Task directions: Repeat each entry word for word; the images are not part of the copy.

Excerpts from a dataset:
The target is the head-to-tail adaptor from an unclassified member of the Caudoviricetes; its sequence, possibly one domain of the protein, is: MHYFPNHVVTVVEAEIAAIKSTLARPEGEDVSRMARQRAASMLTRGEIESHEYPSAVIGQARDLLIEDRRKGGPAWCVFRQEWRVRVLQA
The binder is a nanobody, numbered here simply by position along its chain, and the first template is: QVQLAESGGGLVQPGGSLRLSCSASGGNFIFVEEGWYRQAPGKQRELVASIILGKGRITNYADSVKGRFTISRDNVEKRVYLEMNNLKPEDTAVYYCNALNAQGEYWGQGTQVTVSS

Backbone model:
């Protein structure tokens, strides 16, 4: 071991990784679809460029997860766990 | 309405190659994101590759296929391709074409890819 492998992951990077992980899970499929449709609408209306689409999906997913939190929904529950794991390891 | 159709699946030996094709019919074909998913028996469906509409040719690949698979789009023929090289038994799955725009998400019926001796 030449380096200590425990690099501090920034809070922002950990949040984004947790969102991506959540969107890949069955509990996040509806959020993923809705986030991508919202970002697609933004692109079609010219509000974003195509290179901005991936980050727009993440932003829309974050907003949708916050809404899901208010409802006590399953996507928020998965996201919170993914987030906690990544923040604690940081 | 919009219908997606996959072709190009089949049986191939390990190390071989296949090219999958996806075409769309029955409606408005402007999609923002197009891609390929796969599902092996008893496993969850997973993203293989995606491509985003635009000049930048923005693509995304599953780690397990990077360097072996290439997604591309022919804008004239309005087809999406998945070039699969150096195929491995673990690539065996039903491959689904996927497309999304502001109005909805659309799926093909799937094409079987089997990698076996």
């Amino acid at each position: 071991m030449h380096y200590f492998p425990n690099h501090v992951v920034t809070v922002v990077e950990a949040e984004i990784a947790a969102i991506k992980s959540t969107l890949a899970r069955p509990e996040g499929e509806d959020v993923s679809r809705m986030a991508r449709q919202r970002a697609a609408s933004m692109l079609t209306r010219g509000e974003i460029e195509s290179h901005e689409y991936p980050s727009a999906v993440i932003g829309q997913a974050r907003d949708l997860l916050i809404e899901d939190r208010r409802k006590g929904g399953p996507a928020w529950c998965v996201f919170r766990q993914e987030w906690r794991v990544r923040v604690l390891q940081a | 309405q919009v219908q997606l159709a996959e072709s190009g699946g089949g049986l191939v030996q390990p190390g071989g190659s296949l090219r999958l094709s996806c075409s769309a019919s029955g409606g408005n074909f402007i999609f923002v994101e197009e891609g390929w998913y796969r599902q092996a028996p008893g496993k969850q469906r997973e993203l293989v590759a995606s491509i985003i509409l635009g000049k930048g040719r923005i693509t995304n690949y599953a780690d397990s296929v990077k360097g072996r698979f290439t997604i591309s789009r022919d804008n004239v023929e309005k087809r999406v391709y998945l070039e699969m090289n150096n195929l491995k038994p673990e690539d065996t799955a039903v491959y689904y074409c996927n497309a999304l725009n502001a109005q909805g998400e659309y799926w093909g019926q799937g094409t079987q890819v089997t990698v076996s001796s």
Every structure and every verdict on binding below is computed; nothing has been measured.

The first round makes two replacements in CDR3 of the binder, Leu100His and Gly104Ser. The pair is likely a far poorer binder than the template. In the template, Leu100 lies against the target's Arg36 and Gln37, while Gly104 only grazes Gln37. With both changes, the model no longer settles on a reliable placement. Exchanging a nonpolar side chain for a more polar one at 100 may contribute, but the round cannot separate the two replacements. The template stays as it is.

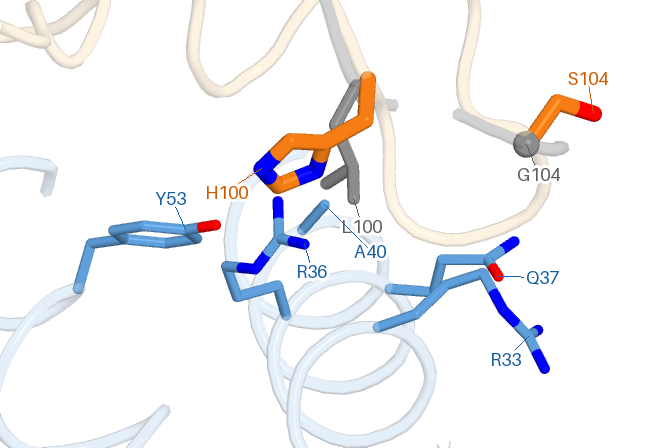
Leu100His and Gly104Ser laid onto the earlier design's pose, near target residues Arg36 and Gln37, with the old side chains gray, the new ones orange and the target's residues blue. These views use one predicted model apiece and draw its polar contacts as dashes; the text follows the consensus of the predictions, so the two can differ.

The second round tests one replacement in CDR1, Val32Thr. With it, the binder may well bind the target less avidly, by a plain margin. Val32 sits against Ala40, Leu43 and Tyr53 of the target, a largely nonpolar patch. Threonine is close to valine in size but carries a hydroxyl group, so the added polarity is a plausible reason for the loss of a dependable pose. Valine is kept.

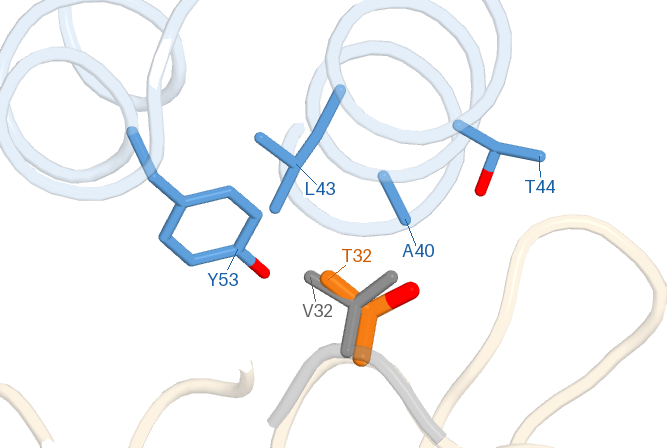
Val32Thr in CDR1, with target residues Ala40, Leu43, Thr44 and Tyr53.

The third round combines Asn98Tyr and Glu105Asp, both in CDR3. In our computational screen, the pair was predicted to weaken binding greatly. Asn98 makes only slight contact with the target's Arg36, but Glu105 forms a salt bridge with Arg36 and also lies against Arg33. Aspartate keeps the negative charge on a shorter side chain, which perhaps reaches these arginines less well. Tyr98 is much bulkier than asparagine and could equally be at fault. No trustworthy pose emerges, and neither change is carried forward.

Output of the task:
The target is the head-to-tail adaptor from an unclassified member of the Caudoviricetes; its sequence, possibly one domain of the protein, is: MHYFPNHVVTVVEAEIAAIKSTLARPEGEDVSRMARQRAASMLTRGEIESHEYPSAVIGQARDLLIEDRRKGGPAWCVFRQEWRVRVLQA
The binder is a nanobody, numbered here simply by position along its chain, and the first template is: QVQLAESGGGLVQPGGSLRLSCSASGGNFIFVEEGWYRQAPGKQRELVASIILGKGRITNYADSVKGRFTISRDNVEKRVYLEMNNLKPEDTAVYYCNALNAQGEYWGQGTQVTVSS

Backbone model:
């Protein structure tokens, strides 16, 4: 071991990784679809460029997860766990 | 309405190659994101590759296929391709074409890819 492998992951990077992980899970499929449709609408209306689409999906997913939190929904529950794991390891 | 159709699946030996094709019919074909998913028996469906509409040719690949698979789009023929090289038994799955725009998400019926001796 030449380096200590425990690099501090920034809070922002950990949040984004947790969102991506959540969107890949069955509990996040509806959020993923809705986030991508919202970002697609933004692109079609010219509000974003195509290179901005991936980050727009993440932003829309974050907003949708916050809404899901208010409802006590399953996507928020998965996201919170993914987030906690990544923040604690940081 | 919009219908997606996959072709190009089949049986191939390990190390071989296949090219999958996806075409769309029955409606408005402007999609923002197009891609390929796969599902092996008893496993969850997973993203293989995606491509985003635009000049930048923005693509995304599953780690397990990077360097072996290439997604591309022919804008004239309005087809999406998945070039699969150096195929491995673990690539065996039903491959689904996927497309999304502001109005909805659309799926093909799937094409079987089997990698076996």
């Amino acid at each position: 071991m030449h380096y200590f492998p425990n690099h501090v992951v920034t809070v922002v990077e950990a949040e984004i990784a947790a969102i991506k992980s959540t969107l890949a899970r069955p509990e996040g499929e509806d959020v993923s679809r809705m986030a991508r449709q919202r970002a697609a609408s933004m692109l079609t209306r010219g509000e974003i460029e195509s290179h901005e689409y991936p980050s727009a999906v993440i932003g829309q997913a974050r907003d949708l997860l916050i809404e899901d939190r208010r409802k006590g929904g399953p996507a928020w529950c998965v996201f919170r766990q993914e987030w906690r794991v990544r923040v604690l390891q940081a | 309405q919009v219908q997606l159709a996959e072709s190009g699946g089949g049986l191939v030996q390990p190390g071989g190659s296949l090219r999958l094709s996806c075409s769309a019919s029955g409606g408005n074909f402007i999609f923002v994101e197009e891609g390929w998913y796969r599902q092996a028996p008893g496993k969850q469906r997973e993203l293989v590759a995606s491509i985003i509409l635009g000049k930048g040719r923005i693509t995304n690949y599953a780690d397990s296929v990077k360097g072996r698979f290439t997604i591309s789009r022919d804008n004239v023929e309005k087809r999406v391709y998945l070039e699969m090289n150096n195929l491995k038994p673990e690539d065996t799955a039903v491959y689904y074409c996927n497309a999304l725009n502001a109005q909805g998400e659309y799926w093909g019926q799937g094409t079987q890819v089997t990698v076996s001796s």
Every structure and every verdict on binding below is computed; nothing has been measured.

The first round makes two replacements in CDR3 of the binder, Leu100His and Gly104Ser. The pair is likely a far poorer binder than the template. In the template, Leu100 lies against the target's Arg36 and Gln37, while Gly104 only grazes Gln37. With both changes, the model no longer settles on a reliable placement. Exchanging a nonpolar side chain for a more polar one at 100 may contribute, but the round cannot separate the two replacements. The template stays as it is.

Leu100His and Gly104Ser laid onto the earlier design's pose, near target residues Arg36 and Gln37, with the old side chains gray, the new ones orange and the target's residues blue. These views use one predicted model apiece and draw its polar contacts as dashes; the text follows the consensus of the predictions, so the two can differ.

The second round tests one replacement in CDR1, Val32Thr. With it, the binder may well bind the target less avidly, by a plain margin. Val32 sits against Ala40, Leu43 and Tyr53 of the target, a largely nonpolar patch. Threonine is close to valine in size but carries a hydroxyl group, so the added polarity is a plausible reason for the loss of a dependable pose. Valine is kept.

Val32Thr in CDR1, with target residues Ala40, Leu43, Thr44 and Tyr53.

The third round combines Asn98Tyr and Glu105Asp, both in CDR3. In our computational screen, the pair was predicted to weaken binding greatly. Asn98 makes only slight contact with the target's Arg36, but Glu105 forms a salt bridge with Arg36 and also lies against Arg33. Aspartate keeps the negative charge on a shorter side chain, which perhaps reaches these arginines less well. Tyr98 is much bulkier than asparagine and could equally be at fault. No trustworthy pose emerges, and neither change is carried forward.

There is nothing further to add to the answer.